日本で生活するために経済的に問題が無いことが必要です。これは帰化申請人本人のみに課せられる要件ではなく、配偶者や親族の助力も加味することができます。
収入がいくら以上という基準は無く、収支のバランスをみます。いくら収入が多くても出費が上回れば生計要件を満たしているとは言えません。
また、収入が少なくても配偶者の収入や親などからの仕送りも合算することも可能です。一方で扶養家族が多ければ収支バランスを厳しく審査されることになります。
詳しくは生計要件の詳細をご確認ください。
喪失要件
国籍を有せず、又は日本の国籍の取得によつてその国籍を失うべきこと。
日本は二重国籍を認めないというスタンスです。そのため、日本人になるのであれば以前の国籍を捨てる(離脱する)ことを求めています。
注意点は国籍を離脱するための条件です。兵役を終えなければならないなど国によって異なりますので、帰化申請前に確認が必要です。
詳しくは喪失要件の詳細をご確認ください。
思想要件
日本国憲法施行の日以後において、日本国憲法又はその下に成立した政府を暴力で破壊することを企て、若しくは主張し、又はこれを企て、若しくは主張する政党その他の団体を結成し、若しくはこれに加入したことがないこと。
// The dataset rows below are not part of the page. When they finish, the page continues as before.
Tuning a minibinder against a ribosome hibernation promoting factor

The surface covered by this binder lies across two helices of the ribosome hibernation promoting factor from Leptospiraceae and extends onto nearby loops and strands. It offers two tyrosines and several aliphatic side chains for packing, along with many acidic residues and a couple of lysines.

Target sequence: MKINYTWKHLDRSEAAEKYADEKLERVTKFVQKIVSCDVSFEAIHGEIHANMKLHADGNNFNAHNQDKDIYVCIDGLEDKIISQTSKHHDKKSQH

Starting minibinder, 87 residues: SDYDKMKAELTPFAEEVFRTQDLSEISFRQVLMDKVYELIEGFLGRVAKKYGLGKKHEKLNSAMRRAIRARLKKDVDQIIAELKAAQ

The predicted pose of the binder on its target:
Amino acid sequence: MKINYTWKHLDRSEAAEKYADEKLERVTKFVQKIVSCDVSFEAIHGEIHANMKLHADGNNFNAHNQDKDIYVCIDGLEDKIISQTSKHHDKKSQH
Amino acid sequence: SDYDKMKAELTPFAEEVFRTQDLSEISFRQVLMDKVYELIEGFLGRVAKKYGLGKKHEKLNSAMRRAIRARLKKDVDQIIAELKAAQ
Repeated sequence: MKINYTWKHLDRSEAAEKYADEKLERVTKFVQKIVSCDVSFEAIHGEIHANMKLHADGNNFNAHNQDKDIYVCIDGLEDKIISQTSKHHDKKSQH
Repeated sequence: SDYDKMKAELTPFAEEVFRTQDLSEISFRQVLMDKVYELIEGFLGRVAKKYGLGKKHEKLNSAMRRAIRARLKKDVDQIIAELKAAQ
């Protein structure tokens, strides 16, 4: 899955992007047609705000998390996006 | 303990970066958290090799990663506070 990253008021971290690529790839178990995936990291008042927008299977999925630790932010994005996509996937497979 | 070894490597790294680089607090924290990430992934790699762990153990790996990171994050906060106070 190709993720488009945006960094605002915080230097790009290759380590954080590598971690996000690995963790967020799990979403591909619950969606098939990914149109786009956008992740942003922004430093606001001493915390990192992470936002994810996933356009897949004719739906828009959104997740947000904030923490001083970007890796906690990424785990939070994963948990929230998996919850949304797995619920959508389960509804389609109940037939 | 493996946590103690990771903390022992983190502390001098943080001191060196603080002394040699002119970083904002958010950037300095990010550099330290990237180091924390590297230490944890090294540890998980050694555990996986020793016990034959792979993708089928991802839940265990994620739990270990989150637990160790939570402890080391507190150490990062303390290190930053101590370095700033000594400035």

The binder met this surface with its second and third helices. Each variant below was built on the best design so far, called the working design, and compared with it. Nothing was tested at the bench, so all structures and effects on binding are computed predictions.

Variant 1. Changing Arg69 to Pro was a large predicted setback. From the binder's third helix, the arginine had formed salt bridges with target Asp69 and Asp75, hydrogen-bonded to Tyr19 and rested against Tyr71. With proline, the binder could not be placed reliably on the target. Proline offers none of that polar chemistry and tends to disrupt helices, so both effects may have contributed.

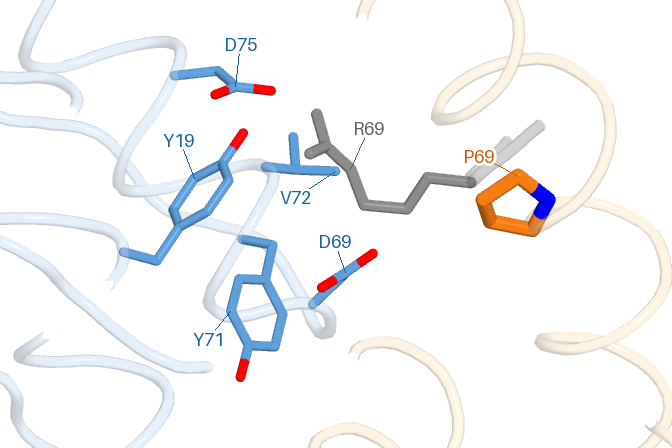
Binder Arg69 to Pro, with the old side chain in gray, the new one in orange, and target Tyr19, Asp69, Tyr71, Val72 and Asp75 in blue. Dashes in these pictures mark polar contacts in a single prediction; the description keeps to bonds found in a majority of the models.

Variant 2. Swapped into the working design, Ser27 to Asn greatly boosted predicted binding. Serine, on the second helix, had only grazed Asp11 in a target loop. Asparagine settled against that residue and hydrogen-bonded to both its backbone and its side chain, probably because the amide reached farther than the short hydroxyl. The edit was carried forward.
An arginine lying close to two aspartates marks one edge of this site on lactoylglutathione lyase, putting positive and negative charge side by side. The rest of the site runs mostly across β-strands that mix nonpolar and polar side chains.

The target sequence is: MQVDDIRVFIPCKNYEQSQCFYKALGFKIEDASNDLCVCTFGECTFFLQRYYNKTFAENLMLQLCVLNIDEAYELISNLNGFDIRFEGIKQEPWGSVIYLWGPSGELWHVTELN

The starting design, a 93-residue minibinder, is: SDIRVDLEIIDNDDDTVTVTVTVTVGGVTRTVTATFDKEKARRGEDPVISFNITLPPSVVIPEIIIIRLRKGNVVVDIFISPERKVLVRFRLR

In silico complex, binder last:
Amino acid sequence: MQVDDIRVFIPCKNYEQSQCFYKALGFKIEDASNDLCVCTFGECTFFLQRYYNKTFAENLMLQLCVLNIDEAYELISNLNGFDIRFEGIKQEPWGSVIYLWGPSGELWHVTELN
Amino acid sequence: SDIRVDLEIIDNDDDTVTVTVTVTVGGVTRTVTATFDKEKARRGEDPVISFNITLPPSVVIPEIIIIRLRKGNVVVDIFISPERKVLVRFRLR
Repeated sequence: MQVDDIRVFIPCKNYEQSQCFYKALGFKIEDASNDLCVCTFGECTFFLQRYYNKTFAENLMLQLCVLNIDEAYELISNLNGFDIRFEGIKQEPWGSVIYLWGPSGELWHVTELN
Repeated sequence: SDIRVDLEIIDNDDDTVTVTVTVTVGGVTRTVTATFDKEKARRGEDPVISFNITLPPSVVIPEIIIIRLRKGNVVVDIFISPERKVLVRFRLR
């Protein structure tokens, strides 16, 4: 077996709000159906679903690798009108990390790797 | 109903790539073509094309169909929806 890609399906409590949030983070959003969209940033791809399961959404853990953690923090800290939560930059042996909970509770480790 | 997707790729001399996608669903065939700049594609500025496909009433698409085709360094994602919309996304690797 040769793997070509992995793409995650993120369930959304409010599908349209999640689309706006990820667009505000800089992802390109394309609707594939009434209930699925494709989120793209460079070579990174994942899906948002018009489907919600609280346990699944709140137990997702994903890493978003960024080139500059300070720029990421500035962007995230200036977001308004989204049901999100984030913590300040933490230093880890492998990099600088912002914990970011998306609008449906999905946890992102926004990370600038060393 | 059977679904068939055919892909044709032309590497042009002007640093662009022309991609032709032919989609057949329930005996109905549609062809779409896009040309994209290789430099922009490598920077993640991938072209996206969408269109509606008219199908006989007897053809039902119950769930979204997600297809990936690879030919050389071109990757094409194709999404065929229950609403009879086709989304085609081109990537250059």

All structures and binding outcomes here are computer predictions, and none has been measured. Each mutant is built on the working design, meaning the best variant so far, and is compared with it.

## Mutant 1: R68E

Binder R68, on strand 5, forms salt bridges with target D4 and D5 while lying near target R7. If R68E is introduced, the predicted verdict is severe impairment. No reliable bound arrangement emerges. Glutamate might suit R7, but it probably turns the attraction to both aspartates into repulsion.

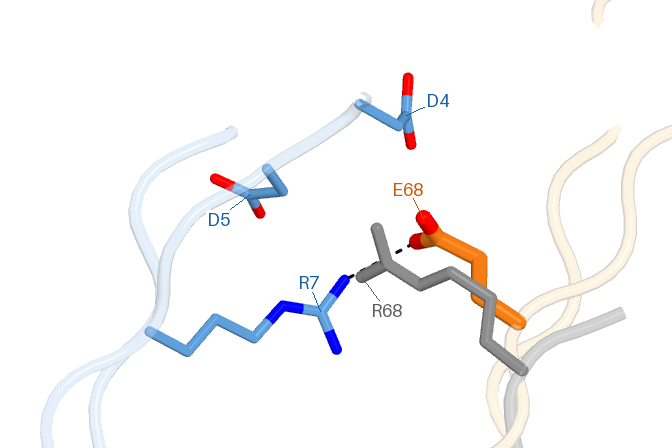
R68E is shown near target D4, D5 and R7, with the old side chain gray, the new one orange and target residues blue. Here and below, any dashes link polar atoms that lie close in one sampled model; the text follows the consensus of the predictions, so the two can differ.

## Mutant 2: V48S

テロリスト・暴力団関係者などが当てはまりますね。政治活動も主張内容によっては帰化申請が許可されない可能性があります。
詳しくは思想要件の詳細をご確認ください。
日本語要件
日本人になるためには日本語もある程度使えることを求められています。小学生低学年程度の日本語の読み書きができれば問題ありません。
また、日本語能力を測るテストがありますが、帰化申請者全員が対象ではありません。帰化の相談時・申請時・面接時に審査側が「日本語能力を確認したほうがいい」と判断された場合にテストが実施されます。
特別永住者や日本語学校卒業者などは全く問題無いと思いますが、日常的に日本人と関わり合いがなかったり日本語を使わないような生活をしている方は厳しいかもしれません。例えば同じ国籍の人ばかりと過ごしている人などは日本語の勉強が必要になるかもしれません。
詳しくは日本語要件の詳細をご確認ください。